- Born: 9 August 1935 Rugao, Jiangsu, China
- Died: 16 September 2018 (aged 83) Nanjing, Jiangsu, China
- Education: Nanjing University Tohoku University
- Awards: TWAS Prize (1999) Ho Leung Ho Lee Prize First Prize of National Natural Science (2006)
- Scientific career
- Fields: Crystallography
- Workplaces: Nanjing University
- Academic advisors: Feng Duan

= Min Naiben =

Chinese physicist and politician (1935–2018)

Min Naiben (闵乃本 (閔乃本, Mǐn Nǎiběn); 9 August 1935 – 16 September 2018), also known as Nai-Ben Ming, was a Chinese materials scientist, physicist, and politician. He was a Standing Committee member of the 9th Central Committee of the Jiusan Society and vice-president of the 10th and 11th Central Committee of the Jiusan Society.

==Biography==
Min was born in Rugao, Jiangsu, on August 9, 1935. After graduating from Shanghai Advanced Mechanical Vocational School (now University of Shanghai for Science and Technology) in 1954, he studied and then taught at Nanjing University. In 1982 he was hired as an associate visiting professor at the University of Utah. In 1986 he became a guest professor at Tohoku University. In 1986, Min was appointed as the group leader of Physics Group of the National Natural Science Foundation of China, a position in which he remained until 1992. In 1990–1991 he taught as a guest professor at the University of Alabama. He joined the Jiusan Society in 1995. He was elected an academician of the Chinese Academy of Sciences in 1991 and a fellow of The World Academy of Sciences in 2001.

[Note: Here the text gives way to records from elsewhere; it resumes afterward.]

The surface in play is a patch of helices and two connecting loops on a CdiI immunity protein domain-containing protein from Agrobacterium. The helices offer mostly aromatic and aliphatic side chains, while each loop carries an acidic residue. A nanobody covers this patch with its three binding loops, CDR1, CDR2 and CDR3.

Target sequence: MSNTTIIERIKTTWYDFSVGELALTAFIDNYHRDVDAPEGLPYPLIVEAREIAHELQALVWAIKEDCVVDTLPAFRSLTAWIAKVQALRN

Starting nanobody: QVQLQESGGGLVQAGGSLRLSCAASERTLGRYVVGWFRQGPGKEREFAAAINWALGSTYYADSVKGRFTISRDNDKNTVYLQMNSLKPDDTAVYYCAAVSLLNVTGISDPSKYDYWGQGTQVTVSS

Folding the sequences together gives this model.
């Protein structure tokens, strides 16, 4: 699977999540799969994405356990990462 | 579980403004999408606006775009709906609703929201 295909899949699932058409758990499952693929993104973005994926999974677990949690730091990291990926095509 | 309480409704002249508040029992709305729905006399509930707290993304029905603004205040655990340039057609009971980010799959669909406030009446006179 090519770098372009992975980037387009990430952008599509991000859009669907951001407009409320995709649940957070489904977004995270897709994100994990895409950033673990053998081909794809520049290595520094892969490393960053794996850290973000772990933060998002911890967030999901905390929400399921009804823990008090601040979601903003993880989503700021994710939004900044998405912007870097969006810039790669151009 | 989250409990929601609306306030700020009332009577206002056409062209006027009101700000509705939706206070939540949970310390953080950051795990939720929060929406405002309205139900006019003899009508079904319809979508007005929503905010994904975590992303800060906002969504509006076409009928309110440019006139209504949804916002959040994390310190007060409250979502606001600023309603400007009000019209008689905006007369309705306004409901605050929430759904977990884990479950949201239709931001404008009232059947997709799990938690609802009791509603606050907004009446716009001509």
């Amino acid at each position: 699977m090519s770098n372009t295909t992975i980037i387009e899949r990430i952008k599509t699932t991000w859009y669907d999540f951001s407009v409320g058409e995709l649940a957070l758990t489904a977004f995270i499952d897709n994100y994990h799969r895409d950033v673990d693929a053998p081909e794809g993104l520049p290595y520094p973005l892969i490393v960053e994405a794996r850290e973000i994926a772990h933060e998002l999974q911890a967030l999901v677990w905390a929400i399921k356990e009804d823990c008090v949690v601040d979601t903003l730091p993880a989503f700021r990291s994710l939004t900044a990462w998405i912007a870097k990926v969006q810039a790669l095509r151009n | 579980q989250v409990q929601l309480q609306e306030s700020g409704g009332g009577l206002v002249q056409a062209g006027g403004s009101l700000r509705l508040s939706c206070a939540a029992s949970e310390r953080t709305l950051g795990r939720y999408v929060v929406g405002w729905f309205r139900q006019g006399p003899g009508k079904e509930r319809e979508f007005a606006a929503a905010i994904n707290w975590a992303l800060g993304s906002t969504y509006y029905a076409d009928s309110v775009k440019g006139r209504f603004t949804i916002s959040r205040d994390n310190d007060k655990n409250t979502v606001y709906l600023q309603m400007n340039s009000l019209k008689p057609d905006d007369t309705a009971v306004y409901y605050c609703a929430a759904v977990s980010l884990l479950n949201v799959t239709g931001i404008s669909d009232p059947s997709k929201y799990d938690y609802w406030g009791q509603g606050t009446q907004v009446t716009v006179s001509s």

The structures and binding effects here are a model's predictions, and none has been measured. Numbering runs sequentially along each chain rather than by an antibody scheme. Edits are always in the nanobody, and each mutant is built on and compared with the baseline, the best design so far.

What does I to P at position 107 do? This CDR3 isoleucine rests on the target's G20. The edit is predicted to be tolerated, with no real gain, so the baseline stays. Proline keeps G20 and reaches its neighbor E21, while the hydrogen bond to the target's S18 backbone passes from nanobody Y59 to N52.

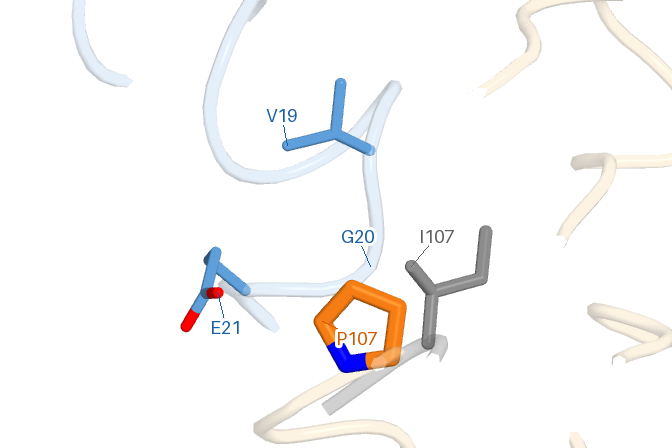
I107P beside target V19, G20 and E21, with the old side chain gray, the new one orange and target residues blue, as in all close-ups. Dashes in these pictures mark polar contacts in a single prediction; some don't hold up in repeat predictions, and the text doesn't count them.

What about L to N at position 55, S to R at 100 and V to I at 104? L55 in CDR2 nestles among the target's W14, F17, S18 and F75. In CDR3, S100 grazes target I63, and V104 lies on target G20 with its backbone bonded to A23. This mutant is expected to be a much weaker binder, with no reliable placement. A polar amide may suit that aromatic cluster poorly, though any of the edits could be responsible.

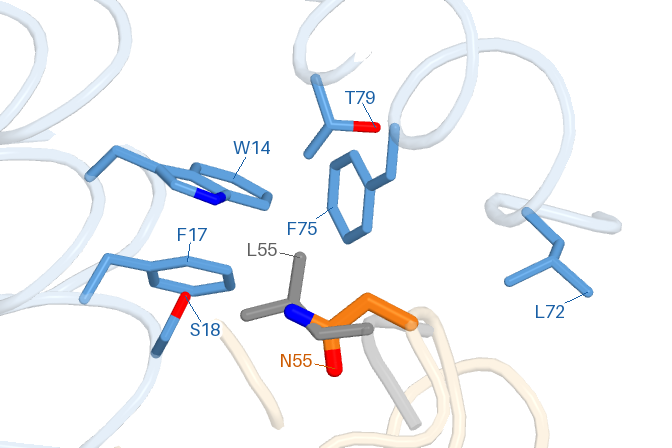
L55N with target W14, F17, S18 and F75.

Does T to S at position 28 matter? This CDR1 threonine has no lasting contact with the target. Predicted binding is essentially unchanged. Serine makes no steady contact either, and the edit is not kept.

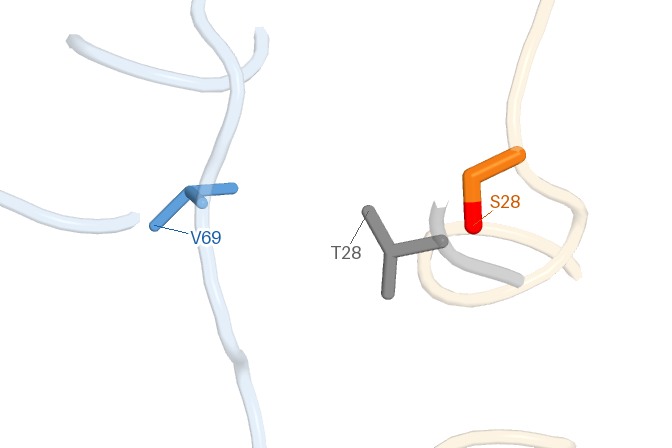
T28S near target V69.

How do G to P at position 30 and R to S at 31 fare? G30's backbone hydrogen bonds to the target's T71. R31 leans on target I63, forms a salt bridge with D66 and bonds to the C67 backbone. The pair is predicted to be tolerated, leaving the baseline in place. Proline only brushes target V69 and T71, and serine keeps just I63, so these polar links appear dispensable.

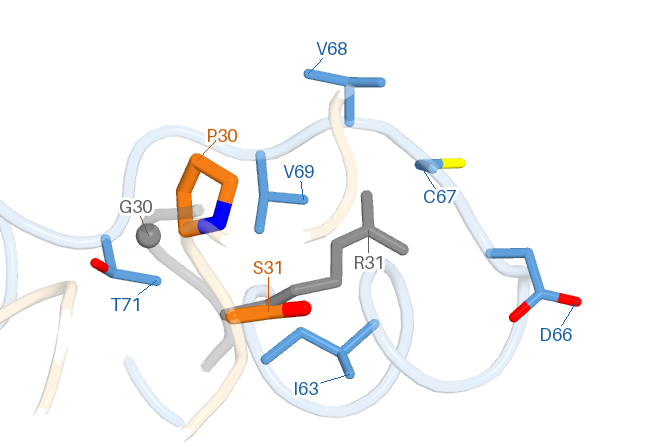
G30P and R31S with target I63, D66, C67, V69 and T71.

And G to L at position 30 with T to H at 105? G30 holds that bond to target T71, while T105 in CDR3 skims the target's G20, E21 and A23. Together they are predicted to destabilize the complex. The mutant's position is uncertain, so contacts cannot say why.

On September 16, 2018, he died of an illness in Nanjing, Jiangsu.

==Papers==
- Min Naiben (1993). "Defect Mechanism of Crystal Growth and Their Kinetics"
- Min Naiben (1999). "Superlattices and Microstructures of Dielectric Materials"
- Min Naiben (1992). "Ultrasonic Excitation and Propagation in an Acoustic Superlattice"
- Min Naiben (2007). "Negative Birefraction of Acoustic Waves in a Sonic Crystal"
- Min Naiben (1999). "Optical Properties of an Ionic type Phononic Crystal"
- Min Naiben (1997). "QuasiPhasematched Thirdharmonicgeneration in a Quasiperiodic Optical Superlattice"
- Min Naiben (1997). "Nondestruct ive Imaging of Dielectric Constant Profiles and Ferroelectric Domains with a Scanning tip Microwave Near field Microscope"
- Min Naiben (1994). "Formation of a Mesh like Electrodeposition Induced by Electroconvection"

==Awards and honors ==
- 1999 TWAS Prize for Physics, "for design and fabrication of periodic and quasiperiodic dielectric superlattices and realization of second harmonic generation (SHG), multiple wavelength SHG, third harmonic generation, optical stability, polariton excitation, and ultrasonic generation with high frequency".
- Ho Leung Ho Lee Prize for Physics
- 2006 First Prize of National Natural Science
- Asteroid 199953 Mingnaiben, discovered by the PMO NEO Survey Program in 2007, was named in his honor. The official was published by the Minor Planet Center on 22 July 2013 (M.P.C. 84382).